I find this article a little conspiratorial, something they admit themselves, but it’s not bad. I don’t think that Kagi has some evil agenda, but it’s a corporation, and as all corporate products, it can be enshittified. I think that Kagi is really useful for some people, as I’ve heard some really good things about it, but I’ve never had to actively searched for obscure stuff, I always know where and how to look for the information I want, so I don’t see the use for me. I’ll keep an eye on them, let’s hope they become a good company.
mfed1122@discuss.tchncs.de 3 days ago
Never heard of Kagi before, article convinced me I don’t wanna use it anyways…lol.
Wasn’t the original Google search algorithm published in a research paper? Maybe someone with more domain knowledge than I could help me understand this: is there any obstacle to starting a search engine today that just works like that? No AI, no login, no crazy business…just something nice and rudimentary. I do understand all the ways that system could be gamed, but given Google/Bing etc.'s dominance, I feel like a smaller search engine doesn’t really need to worry about people trying to game it’s algorithm.
jarfil@beehaw.org 3 days ago
The basic algorithm is quite straightforward, it’s the scale and edge cases that make it hard to compete.
“Ideally”, from a pure data perspective, everybody would have all the data and all the processing power to search through it on their own with whatever algorithm they prefer, like a massive P2P network of per-person datacenters.
Back to reality, that’s pretty much insanely impossible.
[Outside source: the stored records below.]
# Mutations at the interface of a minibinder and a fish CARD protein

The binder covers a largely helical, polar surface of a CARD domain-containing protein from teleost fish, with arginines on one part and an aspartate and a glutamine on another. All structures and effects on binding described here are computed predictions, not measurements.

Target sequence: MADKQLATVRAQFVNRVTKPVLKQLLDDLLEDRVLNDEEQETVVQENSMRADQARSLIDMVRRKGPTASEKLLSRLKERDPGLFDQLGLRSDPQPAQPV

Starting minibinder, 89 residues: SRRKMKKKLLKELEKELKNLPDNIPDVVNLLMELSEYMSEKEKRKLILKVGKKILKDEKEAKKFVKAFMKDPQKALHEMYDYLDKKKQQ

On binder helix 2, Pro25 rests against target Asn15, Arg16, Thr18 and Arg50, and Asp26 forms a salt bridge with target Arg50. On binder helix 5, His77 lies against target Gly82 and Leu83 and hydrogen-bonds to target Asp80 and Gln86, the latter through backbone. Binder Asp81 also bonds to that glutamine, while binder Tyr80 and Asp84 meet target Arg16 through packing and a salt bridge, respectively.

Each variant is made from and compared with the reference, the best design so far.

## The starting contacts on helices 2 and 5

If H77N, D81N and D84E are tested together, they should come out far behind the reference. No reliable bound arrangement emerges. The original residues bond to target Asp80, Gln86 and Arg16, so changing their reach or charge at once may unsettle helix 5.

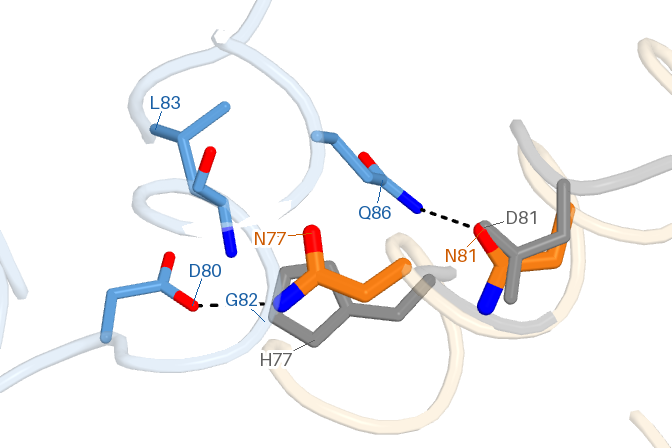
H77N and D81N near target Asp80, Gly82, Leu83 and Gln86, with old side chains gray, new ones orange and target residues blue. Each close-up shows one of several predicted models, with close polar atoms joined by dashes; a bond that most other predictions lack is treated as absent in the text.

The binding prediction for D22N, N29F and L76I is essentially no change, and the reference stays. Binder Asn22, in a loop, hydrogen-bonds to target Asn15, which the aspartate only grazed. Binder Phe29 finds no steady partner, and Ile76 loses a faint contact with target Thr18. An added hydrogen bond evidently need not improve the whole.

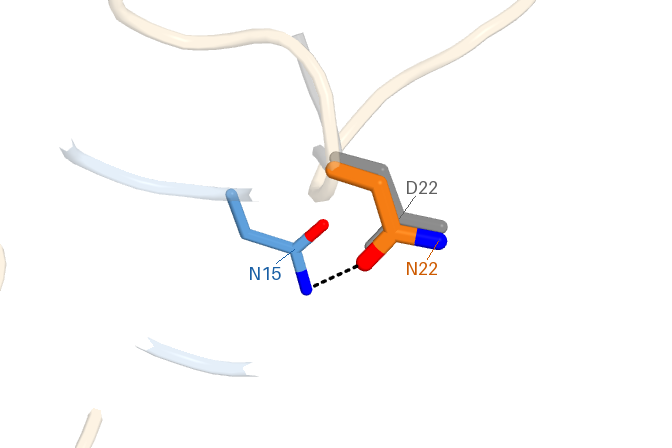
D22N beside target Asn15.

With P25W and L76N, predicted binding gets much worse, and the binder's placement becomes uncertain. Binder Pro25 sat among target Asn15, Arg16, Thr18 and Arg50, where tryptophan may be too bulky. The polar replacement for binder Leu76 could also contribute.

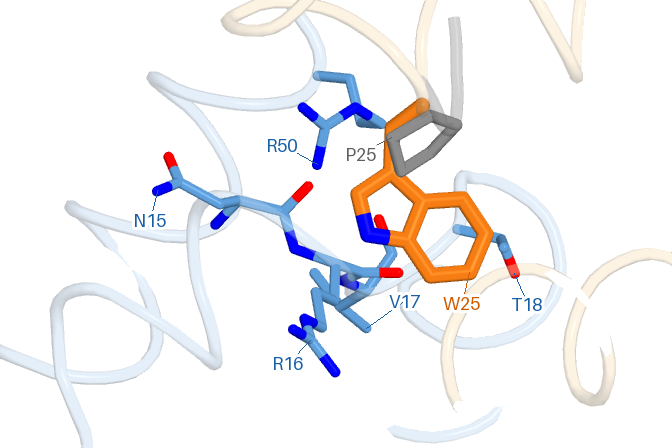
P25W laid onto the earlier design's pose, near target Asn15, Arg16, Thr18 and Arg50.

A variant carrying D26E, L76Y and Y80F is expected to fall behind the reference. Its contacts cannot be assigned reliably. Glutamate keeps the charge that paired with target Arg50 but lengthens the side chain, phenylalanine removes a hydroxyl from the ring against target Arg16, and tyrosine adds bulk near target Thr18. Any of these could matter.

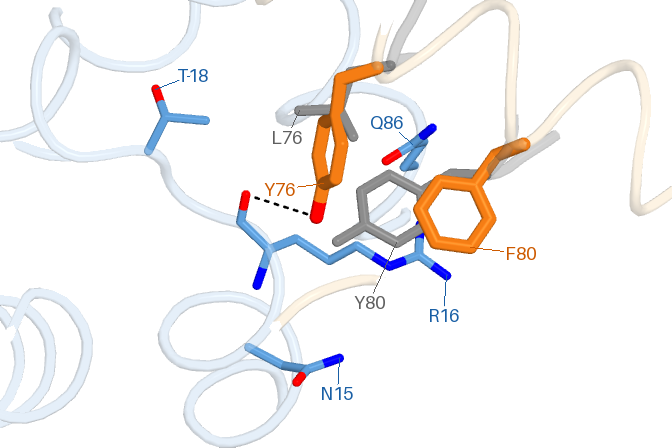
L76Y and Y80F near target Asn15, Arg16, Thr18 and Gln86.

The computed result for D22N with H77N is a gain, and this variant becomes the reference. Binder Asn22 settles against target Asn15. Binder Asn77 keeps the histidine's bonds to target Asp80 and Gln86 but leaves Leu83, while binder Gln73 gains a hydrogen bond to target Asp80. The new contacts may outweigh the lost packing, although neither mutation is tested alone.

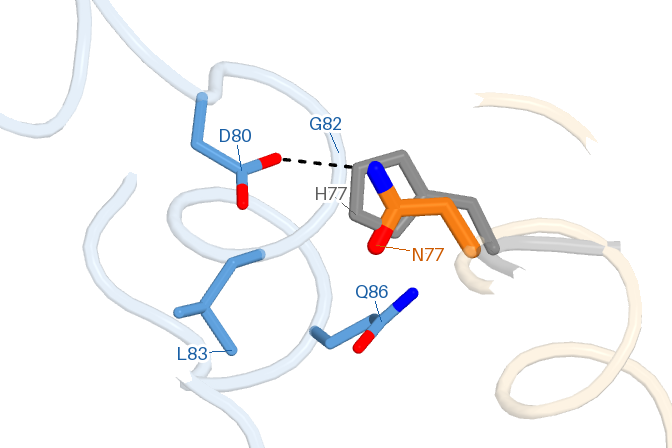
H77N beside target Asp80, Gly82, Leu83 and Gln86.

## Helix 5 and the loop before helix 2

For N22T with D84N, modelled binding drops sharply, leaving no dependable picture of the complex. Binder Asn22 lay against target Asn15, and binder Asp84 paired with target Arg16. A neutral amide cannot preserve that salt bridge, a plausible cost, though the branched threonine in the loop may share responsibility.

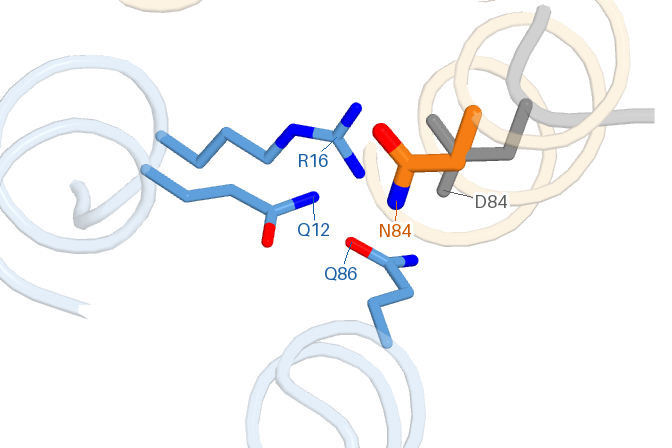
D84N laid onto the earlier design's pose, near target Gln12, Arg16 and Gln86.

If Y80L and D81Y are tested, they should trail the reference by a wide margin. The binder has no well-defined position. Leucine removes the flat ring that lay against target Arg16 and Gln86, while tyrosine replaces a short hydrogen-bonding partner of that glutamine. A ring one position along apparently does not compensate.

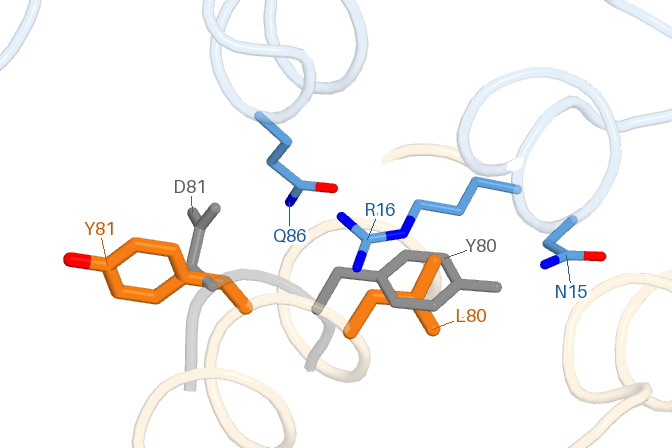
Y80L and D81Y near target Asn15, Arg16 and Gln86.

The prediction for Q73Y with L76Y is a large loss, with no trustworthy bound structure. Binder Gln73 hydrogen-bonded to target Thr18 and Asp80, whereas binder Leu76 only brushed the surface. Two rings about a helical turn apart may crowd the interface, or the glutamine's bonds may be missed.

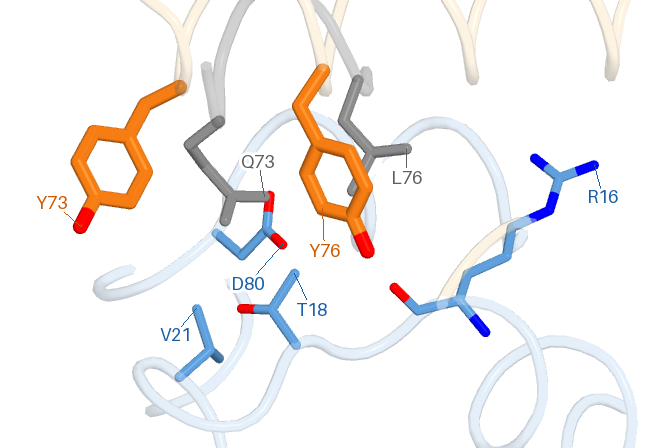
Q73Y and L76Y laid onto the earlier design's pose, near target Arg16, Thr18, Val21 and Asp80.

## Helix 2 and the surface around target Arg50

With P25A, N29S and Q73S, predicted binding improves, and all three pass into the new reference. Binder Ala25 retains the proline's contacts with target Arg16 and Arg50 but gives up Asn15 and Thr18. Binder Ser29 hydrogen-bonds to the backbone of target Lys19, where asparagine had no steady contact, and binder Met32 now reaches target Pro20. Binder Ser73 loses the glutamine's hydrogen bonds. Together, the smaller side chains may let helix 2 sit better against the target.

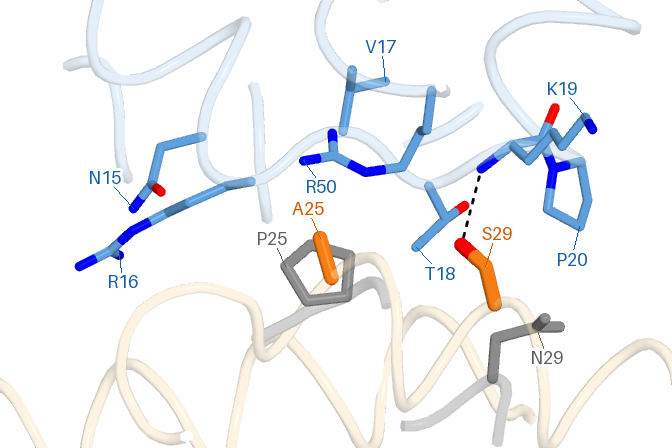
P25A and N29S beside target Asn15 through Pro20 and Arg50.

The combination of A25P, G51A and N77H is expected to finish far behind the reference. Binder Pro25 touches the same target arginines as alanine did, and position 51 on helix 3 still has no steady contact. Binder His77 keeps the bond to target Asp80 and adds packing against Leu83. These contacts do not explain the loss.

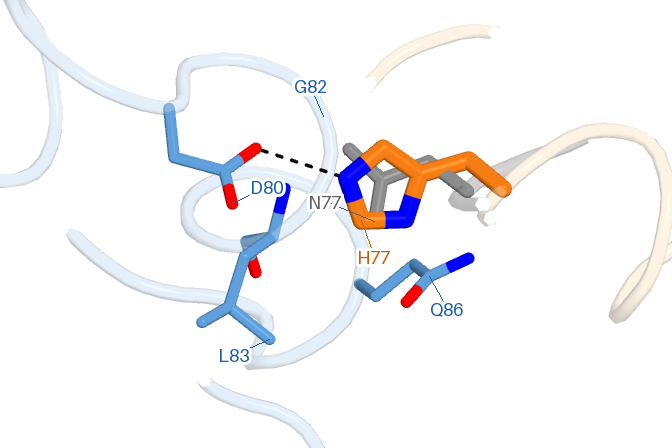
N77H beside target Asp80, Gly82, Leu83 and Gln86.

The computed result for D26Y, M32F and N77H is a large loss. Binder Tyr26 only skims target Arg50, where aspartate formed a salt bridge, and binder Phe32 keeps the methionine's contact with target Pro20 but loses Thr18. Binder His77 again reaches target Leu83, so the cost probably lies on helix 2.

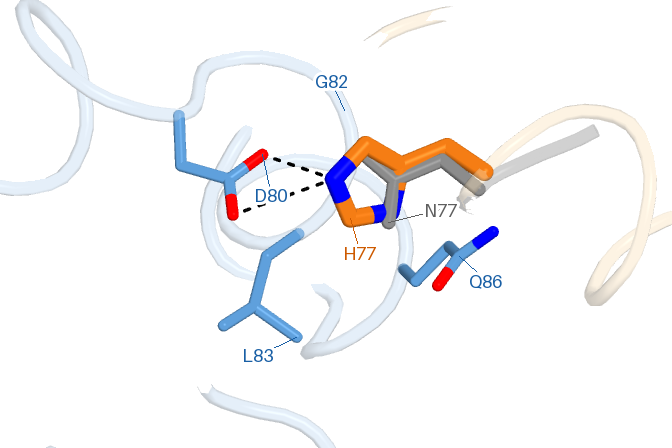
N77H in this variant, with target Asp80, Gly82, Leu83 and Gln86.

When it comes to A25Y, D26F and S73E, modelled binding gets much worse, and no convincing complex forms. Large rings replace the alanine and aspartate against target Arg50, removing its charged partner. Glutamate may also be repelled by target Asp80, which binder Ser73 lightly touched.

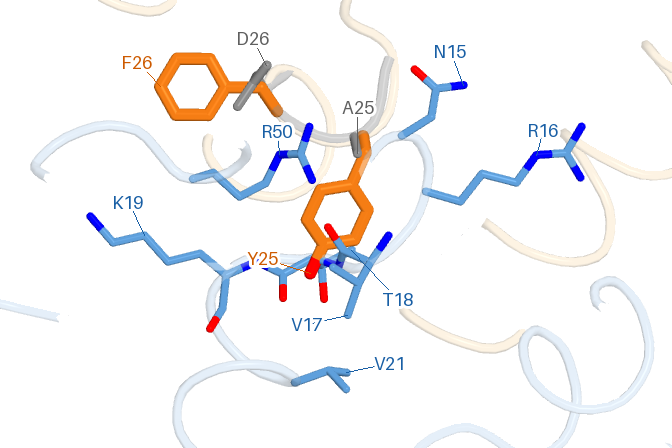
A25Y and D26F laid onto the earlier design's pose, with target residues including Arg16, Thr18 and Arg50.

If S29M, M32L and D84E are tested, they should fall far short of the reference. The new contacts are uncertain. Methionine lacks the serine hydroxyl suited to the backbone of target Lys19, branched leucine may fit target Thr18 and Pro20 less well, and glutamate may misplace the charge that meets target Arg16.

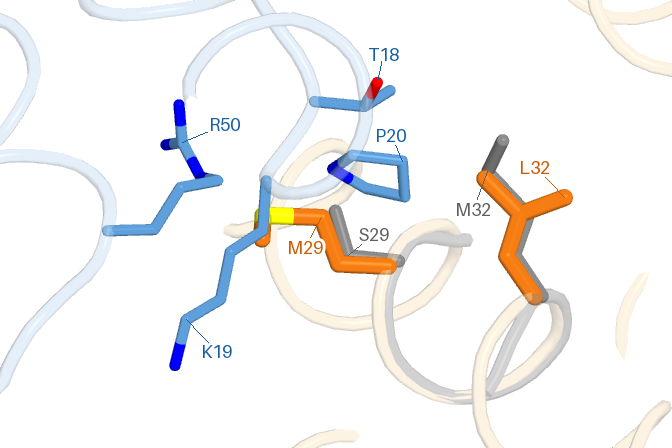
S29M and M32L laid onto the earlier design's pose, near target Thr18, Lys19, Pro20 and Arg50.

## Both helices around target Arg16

So we get a few search engines, with huge entry costs, offering more value the larger they get… which leads to lock-in, trying to game their algorithms, filtering, monetization, and all the other issues.
mfed1122@discuss.tchncs.de 3 days ago
Hrrmm. Webrings it is. But also, the search engine problem seems like one calling out for a creative solution. I’ll try to look into it some more I guess. Maybe there’s a way that you could distribute which peer indexes which sites. I would even be fine sharing some local processing power when I browse to run a local page ranking that then gets shared with peers…maybe it could be done in a way where attributes of the page are measured by prevalence and then the relative positive or negative weighting of those attributes could be adjusted per-user.
Hope it’s not annoying for me to spitball ideas in random Lemmy comments.